Catherine O’Hara, Harry Shearer and Parker Posey play actors shooting the perfectly awful Home For Purim when an internet gossip starts a rumour that their work might be Oscar material. The sad thing is that that Catherine O’Hara’s performance as tragic Marilyn Hack might actually have been worthy of Oscar consideration if it had been in a better film.
Matt Damon and Angelina Jolie star in The Good Shepherd, a worthy American counterpoint to the classic Le Carré spy stories of the 70’s and 80’s – “Tinker Tailor Soldier Spy”, etc. – where the spies of both sides have more in common with each other than they do with their friends or their families. Despite the formation of the CIA as background, and a couple of telling illustrations of their revolution-toppling, despot-installing methods, it isn’t a particularly political film, but a portrait of a damaged but brilliant young man turning into an even more damaged middle-aged one.

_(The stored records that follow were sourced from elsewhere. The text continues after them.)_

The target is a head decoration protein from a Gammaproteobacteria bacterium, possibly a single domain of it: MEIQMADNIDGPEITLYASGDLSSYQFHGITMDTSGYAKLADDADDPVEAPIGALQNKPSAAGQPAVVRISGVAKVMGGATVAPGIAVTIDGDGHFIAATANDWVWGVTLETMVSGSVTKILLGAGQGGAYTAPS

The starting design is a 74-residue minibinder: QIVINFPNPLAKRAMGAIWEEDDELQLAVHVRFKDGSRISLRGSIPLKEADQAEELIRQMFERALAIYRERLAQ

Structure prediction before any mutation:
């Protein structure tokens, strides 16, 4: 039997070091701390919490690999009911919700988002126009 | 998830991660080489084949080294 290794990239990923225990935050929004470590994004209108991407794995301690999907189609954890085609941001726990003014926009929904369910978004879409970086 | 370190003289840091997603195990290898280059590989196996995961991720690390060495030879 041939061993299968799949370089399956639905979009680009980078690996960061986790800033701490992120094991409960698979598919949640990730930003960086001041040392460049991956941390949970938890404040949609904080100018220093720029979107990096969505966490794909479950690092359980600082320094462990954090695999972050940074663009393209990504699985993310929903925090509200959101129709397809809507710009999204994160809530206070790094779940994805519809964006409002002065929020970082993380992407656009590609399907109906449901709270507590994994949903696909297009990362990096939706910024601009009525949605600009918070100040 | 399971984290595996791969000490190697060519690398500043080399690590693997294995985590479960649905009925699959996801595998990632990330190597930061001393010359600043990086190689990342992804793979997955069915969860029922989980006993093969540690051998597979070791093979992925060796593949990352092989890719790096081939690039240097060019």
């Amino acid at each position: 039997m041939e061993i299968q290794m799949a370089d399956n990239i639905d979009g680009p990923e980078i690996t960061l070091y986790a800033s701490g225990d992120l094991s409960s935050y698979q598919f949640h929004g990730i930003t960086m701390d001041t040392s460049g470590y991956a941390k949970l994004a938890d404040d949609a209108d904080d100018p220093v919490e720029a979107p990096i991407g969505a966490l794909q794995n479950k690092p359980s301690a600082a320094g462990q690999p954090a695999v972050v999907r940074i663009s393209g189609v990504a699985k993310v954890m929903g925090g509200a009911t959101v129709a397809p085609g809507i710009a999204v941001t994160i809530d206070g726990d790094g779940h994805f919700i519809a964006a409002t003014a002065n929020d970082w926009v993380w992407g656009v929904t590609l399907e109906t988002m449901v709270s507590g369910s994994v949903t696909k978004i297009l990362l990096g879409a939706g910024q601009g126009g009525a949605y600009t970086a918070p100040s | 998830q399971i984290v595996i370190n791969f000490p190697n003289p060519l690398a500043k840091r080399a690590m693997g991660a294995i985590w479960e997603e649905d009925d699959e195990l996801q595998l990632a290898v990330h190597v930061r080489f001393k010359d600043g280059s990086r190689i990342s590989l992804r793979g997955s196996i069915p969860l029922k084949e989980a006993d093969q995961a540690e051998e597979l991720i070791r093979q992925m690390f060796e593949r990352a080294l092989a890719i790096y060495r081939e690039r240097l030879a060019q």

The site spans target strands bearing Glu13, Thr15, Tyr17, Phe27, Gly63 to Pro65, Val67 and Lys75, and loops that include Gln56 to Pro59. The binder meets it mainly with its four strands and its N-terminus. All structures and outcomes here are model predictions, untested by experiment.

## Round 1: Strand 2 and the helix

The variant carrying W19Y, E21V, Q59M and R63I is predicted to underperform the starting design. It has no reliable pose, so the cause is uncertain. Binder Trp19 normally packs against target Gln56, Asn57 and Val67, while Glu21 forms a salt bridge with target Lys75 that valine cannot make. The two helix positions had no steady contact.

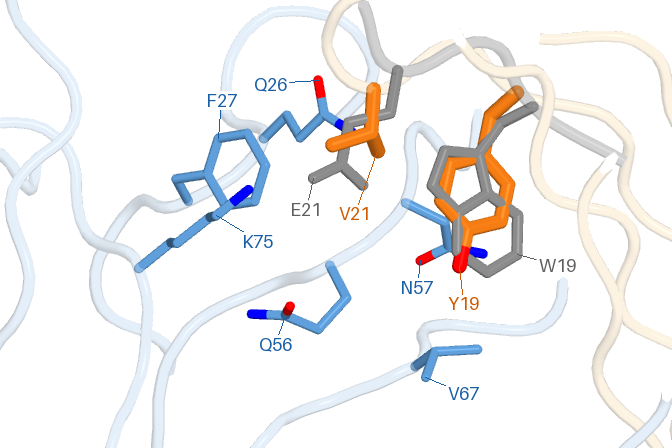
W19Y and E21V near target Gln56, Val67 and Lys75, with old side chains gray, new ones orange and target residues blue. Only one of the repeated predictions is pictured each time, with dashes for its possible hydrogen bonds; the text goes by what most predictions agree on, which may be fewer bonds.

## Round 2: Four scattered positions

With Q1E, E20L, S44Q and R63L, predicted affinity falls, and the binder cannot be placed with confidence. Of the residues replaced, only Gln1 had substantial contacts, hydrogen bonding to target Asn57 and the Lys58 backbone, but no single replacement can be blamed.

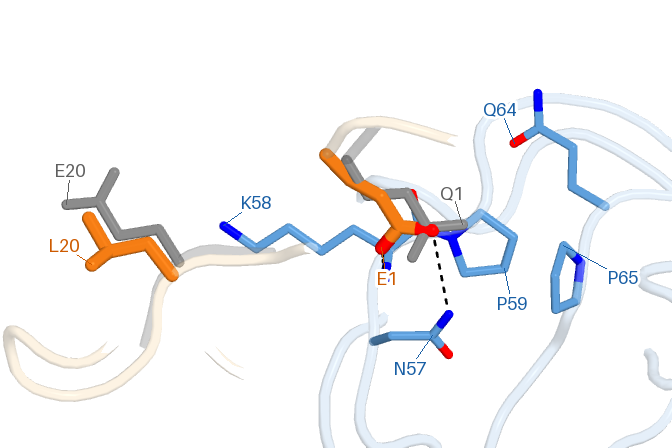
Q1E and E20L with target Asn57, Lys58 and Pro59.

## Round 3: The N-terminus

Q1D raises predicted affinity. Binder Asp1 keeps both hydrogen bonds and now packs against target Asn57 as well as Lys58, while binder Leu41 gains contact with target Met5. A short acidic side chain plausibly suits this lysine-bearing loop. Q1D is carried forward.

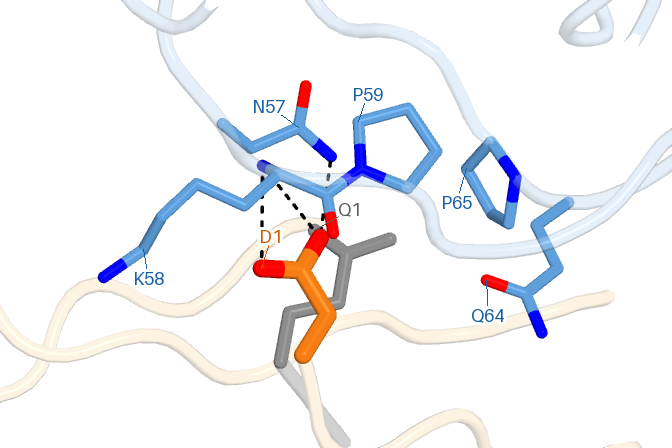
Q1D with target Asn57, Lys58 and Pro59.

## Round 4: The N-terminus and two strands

An excellent cast notably Joe Pesci, Michael Gambon and William Hurt are well-served by Robert De Niro’s experienced, actor-friendly direction. He really does know what he’s doing behind the camera as well as in front.
I can recommend The Cave of the Yellow Dog as a restful and benign counterpoint to the angry, noisy, nonsense depicted in so many films these days. In Mongolia, the six ‑year-old daughter of a herder finds a stray dog and wants to keep it but father worries that it will bring bring wolves. It’s a classic story told in a relaxed documentary style; it probably should have been called “Lhassi”.
Science-fiction; fantasy; romance; oil painting: The Fountain is like no film I’ve ever seen before and seems to have been made for those people who thought that the “Star Child” sequence of 2001: A Space Odyssey was the best bit. I am not one of those people. Hugh Jackman plays Dr Tom Creo whose wife Izzy (Rachel Weisz) is dying of a brain tumour. Tom will do anything to keep her alive including experimental treatments from the bark of a mysterious South American tree. The Fountain is a film to watch more than listen to – quite beautiful and quite barmy.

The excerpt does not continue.